DATA EXCERPTS START
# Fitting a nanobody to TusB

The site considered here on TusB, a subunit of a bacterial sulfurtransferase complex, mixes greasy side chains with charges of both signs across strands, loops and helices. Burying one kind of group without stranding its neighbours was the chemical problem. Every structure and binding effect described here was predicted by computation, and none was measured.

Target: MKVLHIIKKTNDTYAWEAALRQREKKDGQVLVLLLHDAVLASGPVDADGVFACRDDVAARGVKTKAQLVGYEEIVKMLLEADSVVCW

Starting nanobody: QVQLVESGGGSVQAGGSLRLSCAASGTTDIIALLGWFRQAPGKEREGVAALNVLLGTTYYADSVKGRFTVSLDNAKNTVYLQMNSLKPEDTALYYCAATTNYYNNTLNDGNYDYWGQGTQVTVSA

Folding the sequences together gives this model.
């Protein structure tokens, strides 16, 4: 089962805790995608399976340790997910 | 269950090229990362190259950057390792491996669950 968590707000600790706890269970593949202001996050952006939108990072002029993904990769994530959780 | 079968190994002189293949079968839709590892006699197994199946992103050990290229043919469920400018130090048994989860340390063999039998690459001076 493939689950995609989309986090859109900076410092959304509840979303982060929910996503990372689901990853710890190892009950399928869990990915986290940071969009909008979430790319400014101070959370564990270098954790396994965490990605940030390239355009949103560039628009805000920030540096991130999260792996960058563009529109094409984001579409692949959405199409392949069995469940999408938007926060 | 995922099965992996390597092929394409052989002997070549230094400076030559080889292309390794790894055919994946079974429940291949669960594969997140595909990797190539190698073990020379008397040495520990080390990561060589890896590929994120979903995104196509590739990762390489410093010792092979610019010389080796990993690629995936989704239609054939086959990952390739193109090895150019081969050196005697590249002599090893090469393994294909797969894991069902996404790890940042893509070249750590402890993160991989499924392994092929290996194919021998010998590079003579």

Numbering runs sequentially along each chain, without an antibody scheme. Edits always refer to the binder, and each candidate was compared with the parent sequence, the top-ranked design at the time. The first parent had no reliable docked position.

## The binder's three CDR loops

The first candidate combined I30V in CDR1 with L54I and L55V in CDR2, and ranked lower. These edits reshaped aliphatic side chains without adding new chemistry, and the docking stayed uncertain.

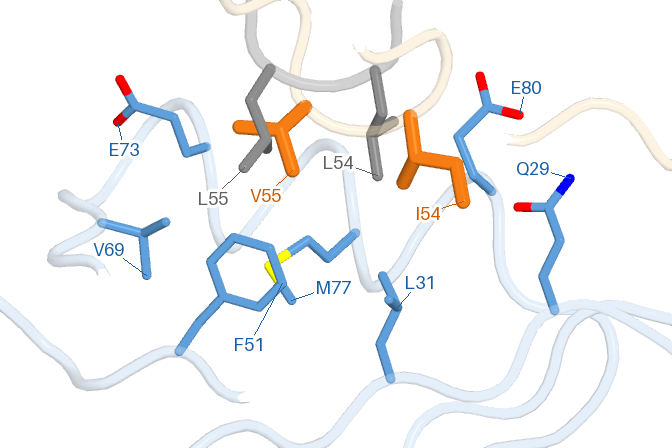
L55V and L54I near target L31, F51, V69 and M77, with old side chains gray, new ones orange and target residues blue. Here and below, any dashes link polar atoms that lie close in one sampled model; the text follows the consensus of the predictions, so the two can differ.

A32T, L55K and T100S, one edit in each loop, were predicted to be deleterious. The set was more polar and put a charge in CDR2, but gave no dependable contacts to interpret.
DATA EXCERPTS END
ACTIVITY: From the records above, quote only the lines running from the line with "The site considered" to the line with "Folding the sequences", both lines included.

WRITTEN ANSWER:
The site considered here on TusB, a subunit of a bacterial sulfurtransferase complex, mixes greasy side chains with charges of both signs across strands, loops and helices. Burying one kind of group without stranding its neighbours was the chemical problem. Every structure and binding effect described here was predicted by computation, and none was measured.

Target: MKVLHIIKKTNDTYAWEAALRQREKKDGQVLVLLLHDAVLASGPVDADGVFACRDDVAARGVKTKAQLVGYEEIVKMLLEADSVVCW

Starting nanobody: QVQLVESGGGSVQAGGSLRLSCAASGTTDIIALLGWFRQAPGKEREGVAALNVLLGTTYYADSVKGRFTVSLDNAKNTVYLQMNSLKPEDTALYYCAATTNYYNNTLNDGNYDYWGQGTQVTVSA

Folding the sequences together gives this model.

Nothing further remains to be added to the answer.